Directions for this task
Look below for the line that has "1. Glu28→Ile, in"; output exactly from it through the line that has "2. Arg7→His and", and leave the pictures out.

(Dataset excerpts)
============
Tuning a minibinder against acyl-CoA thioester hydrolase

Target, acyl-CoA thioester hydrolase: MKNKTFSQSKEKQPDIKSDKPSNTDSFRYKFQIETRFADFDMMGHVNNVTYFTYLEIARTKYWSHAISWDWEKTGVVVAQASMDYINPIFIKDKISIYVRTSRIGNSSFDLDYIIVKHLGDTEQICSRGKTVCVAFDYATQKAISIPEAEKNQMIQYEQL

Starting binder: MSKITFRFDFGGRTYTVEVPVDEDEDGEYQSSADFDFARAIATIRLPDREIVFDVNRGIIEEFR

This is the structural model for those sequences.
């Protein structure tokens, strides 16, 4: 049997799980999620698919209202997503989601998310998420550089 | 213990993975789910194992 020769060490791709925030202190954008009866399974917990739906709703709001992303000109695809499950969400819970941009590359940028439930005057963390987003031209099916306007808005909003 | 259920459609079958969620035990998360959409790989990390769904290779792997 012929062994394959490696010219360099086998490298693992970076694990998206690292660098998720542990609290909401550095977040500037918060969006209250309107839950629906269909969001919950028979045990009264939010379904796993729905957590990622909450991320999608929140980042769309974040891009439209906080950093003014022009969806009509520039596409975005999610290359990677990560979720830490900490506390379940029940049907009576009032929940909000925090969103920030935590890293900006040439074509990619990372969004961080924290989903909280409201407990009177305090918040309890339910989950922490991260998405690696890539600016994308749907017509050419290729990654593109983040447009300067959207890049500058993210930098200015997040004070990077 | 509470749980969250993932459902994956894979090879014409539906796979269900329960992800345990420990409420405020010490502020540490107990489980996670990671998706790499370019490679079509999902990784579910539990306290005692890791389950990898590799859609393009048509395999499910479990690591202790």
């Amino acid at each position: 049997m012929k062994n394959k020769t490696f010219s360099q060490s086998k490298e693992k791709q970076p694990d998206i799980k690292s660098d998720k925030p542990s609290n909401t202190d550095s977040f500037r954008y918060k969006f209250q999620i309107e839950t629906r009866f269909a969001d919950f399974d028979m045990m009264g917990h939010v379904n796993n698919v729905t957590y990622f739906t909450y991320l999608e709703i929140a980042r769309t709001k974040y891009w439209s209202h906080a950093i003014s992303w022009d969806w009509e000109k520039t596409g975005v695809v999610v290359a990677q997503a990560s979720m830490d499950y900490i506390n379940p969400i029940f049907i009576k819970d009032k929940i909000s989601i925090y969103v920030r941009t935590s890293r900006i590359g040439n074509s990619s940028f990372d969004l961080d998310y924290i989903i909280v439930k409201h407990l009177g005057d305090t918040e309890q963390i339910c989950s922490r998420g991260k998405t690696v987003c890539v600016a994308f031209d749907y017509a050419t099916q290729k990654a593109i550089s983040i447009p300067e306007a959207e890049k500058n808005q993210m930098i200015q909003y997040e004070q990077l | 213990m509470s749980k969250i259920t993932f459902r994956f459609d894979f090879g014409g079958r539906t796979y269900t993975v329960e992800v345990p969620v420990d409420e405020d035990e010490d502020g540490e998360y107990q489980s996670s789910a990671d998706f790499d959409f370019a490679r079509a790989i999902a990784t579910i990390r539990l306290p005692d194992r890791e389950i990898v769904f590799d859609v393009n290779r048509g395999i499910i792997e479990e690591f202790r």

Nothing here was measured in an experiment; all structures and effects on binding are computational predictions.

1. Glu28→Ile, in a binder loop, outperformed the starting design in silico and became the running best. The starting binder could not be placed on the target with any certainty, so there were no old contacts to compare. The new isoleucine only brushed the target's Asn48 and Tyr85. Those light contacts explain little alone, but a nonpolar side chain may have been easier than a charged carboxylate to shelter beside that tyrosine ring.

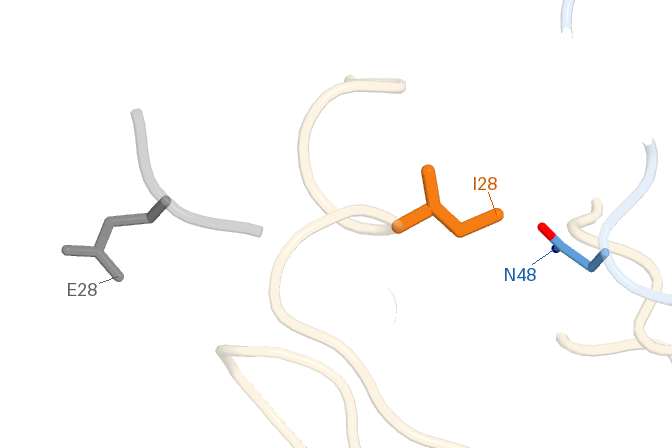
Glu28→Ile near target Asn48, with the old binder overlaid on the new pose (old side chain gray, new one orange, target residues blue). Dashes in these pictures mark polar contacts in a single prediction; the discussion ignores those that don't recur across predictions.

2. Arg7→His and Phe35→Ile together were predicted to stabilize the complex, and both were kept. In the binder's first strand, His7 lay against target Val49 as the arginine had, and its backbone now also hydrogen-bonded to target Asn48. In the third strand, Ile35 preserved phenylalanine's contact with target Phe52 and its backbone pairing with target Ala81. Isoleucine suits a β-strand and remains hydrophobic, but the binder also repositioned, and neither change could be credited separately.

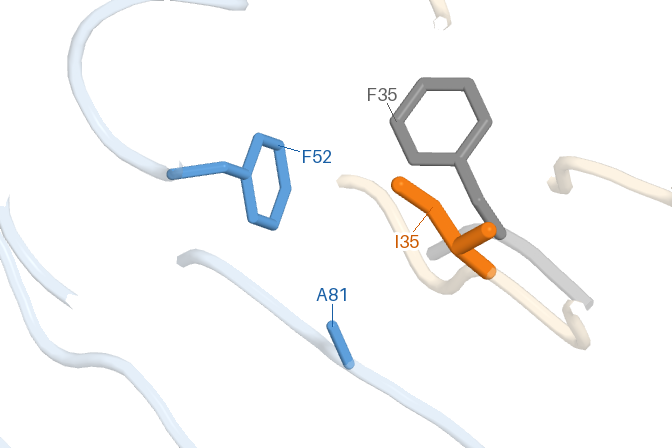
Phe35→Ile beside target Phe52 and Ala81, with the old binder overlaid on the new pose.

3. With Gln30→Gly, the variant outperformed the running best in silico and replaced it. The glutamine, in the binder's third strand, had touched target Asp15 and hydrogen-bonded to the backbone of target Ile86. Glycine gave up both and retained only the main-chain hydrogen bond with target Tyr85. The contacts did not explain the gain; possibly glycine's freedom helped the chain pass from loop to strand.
============
Solution for this task
1. Glu28→Ile, in a binder loop, outperformed the starting design in silico and became the running best. The starting binder could not be placed on the target with any certainty, so there were no old contacts to compare. The new isoleucine only brushed the target's Asn48 and Tyr85. Those light contacts explain little alone, but a nonpolar side chain may have been easier than a charged carboxylate to shelter beside that tyrosine ring.

Glu28→Ile near target Asn48, with the old binder overlaid on the new pose (old side chain gray, new one orange, target residues blue). Dashes in these pictures mark polar contacts in a single prediction; the discussion ignores those that don't recur across predictions.

2. Arg7→His and Phe35→Ile together were predicted to stabilize the complex, and both were kept. In the binder's first strand, His7 lay against target Val49 as the arginine had, and its backbone now also hydrogen-bonded to target Asn48. In the third strand, Ile35 preserved phenylalanine's contact with target Phe52 and its backbone pairing with target Ala81. Isoleucine suits a β-strand and remains hydrophobic, but the binder also repositioned, and neither change could be credited separately.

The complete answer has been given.